### PROBLEM REQUIREMENTS
Please output the section of the listing below that opens with the line containing "The pose shifts too: Val2" and closes with the line containing "## 6. Do I33P, E78D", exactly and with nothing else.
*-*-*
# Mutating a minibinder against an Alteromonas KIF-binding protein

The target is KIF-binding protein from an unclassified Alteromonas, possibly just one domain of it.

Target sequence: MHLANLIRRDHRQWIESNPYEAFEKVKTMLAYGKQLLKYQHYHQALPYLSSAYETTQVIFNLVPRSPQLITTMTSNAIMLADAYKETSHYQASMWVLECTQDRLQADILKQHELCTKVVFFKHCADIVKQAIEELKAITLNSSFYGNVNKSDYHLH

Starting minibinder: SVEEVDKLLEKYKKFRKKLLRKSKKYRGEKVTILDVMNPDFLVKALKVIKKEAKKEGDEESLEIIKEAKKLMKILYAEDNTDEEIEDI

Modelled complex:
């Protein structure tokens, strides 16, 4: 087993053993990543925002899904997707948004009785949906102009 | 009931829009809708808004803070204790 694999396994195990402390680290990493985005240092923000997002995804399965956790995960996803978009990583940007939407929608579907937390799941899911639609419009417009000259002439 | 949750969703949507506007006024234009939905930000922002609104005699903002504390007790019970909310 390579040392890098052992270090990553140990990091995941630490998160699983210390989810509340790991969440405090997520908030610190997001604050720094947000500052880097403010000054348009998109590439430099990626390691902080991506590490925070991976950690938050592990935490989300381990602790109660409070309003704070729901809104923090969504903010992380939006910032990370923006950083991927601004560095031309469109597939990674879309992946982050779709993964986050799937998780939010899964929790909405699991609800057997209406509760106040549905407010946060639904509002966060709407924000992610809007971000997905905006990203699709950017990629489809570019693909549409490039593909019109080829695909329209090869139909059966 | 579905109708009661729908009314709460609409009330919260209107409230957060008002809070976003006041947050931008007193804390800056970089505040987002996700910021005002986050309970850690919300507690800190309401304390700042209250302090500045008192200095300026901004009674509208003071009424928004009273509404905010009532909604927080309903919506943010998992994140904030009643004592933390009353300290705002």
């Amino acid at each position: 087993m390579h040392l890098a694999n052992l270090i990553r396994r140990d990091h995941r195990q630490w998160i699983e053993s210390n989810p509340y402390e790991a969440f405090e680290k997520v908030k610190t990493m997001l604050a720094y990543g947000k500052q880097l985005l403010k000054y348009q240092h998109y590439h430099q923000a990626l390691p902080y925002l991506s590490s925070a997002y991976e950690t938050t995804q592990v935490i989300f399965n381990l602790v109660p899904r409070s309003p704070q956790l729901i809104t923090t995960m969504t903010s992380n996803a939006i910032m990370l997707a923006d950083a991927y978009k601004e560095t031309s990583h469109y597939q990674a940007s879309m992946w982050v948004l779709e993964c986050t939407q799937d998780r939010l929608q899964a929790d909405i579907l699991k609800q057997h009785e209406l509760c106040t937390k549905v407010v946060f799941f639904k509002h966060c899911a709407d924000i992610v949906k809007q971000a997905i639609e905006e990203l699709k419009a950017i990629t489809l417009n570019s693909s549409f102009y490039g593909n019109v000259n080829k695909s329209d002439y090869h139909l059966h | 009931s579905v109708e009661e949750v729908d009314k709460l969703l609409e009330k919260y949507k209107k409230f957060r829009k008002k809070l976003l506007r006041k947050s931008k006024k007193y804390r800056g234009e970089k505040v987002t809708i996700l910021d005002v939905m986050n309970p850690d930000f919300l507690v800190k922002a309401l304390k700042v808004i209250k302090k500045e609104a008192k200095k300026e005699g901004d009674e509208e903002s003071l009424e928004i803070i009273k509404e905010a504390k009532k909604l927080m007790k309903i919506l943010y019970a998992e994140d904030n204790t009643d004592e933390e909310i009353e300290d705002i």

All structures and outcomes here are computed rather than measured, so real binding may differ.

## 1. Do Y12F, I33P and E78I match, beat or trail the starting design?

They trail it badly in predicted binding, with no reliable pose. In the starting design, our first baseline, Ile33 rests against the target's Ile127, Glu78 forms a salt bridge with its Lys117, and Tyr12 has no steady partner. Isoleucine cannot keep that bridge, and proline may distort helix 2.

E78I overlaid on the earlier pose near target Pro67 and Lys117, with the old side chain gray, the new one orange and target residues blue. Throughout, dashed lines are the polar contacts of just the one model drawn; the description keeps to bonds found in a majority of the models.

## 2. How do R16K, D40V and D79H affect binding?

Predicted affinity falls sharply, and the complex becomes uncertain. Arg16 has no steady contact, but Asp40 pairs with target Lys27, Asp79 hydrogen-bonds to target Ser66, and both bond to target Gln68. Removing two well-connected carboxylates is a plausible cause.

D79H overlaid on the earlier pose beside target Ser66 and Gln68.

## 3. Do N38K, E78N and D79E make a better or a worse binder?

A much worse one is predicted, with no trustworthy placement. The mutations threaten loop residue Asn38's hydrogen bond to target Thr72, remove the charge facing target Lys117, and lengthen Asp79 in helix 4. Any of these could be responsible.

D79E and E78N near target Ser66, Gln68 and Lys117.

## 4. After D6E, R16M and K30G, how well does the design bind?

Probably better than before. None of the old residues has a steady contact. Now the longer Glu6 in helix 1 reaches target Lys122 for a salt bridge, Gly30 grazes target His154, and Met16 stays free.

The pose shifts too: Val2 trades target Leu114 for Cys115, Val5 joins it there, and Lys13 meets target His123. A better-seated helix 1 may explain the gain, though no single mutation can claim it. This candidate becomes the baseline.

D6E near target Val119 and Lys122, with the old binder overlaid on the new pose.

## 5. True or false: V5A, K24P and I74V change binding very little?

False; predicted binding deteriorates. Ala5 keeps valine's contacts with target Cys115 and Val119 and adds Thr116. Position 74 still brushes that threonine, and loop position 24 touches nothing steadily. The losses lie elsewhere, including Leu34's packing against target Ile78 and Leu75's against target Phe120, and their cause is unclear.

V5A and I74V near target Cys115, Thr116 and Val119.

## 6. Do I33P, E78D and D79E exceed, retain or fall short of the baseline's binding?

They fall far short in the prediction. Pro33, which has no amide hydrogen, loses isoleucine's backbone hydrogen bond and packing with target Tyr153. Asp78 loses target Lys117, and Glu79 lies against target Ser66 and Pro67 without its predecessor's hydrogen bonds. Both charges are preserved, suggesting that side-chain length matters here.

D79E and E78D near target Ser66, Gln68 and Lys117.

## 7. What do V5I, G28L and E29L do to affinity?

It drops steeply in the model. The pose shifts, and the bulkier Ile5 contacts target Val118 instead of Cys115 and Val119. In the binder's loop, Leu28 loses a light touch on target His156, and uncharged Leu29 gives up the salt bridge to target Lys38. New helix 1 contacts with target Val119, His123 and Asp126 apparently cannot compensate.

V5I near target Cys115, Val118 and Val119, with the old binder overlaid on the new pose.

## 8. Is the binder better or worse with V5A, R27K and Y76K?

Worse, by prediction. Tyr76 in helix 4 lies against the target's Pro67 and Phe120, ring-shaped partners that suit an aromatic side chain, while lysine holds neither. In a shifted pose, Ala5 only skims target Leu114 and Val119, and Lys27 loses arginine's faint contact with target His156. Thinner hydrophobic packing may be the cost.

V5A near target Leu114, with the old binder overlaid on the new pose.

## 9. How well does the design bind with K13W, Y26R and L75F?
*-*-*
### SOLUTION TO THIS PROBLEM
The pose shifts too: Val2 trades target Leu114 for Cys115, Val5 joins it there, and Lys13 meets target His123. A better-seated helix 1 may explain the gain, though no single mutation can claim it. This candidate becomes the baseline.

D6E near target Val119 and Lys122, with the old binder overlaid on the new pose.

## 5. True or false: V5A, K24P and I74V change binding very little?

False; predicted binding deteriorates. Ala5 keeps valine's contacts with target Cys115 and Val119 and adds Thr116. Position 74 still brushes that threonine, and loop position 24 touches nothing steadily. The losses lie elsewhere, including Leu34's packing against target Ile78 and Leu75's against target Phe120, and their cause is unclear.

V5A and I74V near target Cys115, Thr116 and Val119.

## 6. Do I33P, E78D and D79E exceed, retain or fall short of the baseline's binding?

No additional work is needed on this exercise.